Anyone who rescues on a regular basis, learns early that death is a part of the equation. You receive kittens that don’t thrive, regardless of what you do to try and get them to. Cats presented with mysterious illnesses, fevers of unknown origin, bloody stool with no indication as to why, can simply fade from your life. It is the cost of rescue, to accept death and not fight it. That does not mean that you shut off that portion of your humanity that keeps you compassionate, but it does mean that with each passing, there are lessons learned and filed away and grief to plow through.

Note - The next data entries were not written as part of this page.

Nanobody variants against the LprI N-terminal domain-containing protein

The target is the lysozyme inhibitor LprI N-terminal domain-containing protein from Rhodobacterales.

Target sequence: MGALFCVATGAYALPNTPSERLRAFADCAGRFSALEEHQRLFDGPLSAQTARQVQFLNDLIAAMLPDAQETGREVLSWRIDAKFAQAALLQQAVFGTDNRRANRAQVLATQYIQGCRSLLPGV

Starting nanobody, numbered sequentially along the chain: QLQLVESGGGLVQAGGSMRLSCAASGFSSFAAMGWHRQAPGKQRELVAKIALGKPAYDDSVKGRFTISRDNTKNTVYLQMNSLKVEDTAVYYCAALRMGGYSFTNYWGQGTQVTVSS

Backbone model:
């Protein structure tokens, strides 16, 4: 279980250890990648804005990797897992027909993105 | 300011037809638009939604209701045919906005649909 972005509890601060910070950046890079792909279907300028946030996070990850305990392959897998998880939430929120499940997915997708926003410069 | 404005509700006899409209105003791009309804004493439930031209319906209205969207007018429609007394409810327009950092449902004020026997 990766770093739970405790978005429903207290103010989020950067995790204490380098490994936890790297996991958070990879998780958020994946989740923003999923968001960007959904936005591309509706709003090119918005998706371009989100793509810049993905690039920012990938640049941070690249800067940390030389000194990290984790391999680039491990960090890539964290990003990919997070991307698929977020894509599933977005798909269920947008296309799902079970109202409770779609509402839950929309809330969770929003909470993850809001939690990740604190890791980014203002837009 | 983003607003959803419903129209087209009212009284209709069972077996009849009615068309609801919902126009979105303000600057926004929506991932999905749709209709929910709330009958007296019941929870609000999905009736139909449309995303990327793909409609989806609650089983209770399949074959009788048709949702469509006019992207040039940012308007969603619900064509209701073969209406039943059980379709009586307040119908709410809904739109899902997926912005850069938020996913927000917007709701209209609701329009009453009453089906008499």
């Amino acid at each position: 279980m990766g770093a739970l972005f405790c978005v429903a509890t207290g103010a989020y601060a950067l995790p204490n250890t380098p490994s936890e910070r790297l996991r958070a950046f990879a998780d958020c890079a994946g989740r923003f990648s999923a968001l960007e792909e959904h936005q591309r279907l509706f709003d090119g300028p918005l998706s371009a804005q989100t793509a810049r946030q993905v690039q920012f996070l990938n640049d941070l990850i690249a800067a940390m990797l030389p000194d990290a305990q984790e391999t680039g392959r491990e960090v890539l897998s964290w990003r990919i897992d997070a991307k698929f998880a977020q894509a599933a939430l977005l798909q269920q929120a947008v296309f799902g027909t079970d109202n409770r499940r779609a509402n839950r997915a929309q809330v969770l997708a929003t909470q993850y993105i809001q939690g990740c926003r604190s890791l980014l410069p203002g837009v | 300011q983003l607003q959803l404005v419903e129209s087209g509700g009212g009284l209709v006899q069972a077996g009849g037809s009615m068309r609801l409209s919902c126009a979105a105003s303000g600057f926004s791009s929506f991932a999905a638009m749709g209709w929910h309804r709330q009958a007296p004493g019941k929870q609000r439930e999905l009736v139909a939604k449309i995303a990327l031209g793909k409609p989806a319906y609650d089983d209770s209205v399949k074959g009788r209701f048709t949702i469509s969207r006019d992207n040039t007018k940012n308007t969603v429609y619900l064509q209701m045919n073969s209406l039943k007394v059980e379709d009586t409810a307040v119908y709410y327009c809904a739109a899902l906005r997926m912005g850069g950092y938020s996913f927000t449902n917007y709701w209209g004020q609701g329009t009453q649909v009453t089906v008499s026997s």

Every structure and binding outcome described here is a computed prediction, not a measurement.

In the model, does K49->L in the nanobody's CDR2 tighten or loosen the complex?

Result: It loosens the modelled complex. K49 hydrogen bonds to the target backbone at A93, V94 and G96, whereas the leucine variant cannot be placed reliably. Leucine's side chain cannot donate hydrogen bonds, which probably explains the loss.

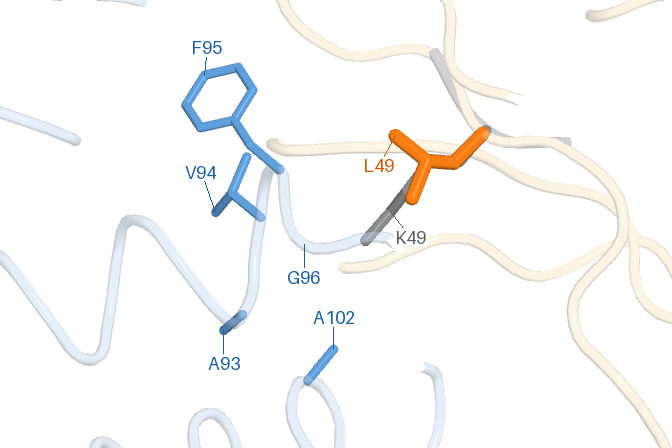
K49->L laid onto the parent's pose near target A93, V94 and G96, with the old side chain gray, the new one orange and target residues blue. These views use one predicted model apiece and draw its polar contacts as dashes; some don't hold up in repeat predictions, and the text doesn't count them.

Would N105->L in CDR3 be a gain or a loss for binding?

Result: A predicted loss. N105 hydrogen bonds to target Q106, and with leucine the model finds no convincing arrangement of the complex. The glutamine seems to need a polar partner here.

Last year, those sweet kittens found in an abandoned hayfield and brought here. Cute babies, days old, all manx crosses. Each one, grabbed the bottle of formula and hung on for dear life till the bottle was dry, but for everything they took in, nothing was coming out. No amount of stimulation worked, all tricks were tried. One visit to the vet brought the answer, the kittens were born without rectums. They had what looked to be a rectum, but they weren’t developmentally correct. As my vet injected them and stopped their heart, my own heart broke.

My heart broke again this morning when I learned that Nakita had been put to sleep. I had been hoping for a different one, a joyous one. Sometimes, no matter how much we want it- the final result is not one easy to accept. My heart is with Katherine and Rob tonight as they spend their first night without their emerald eye girl.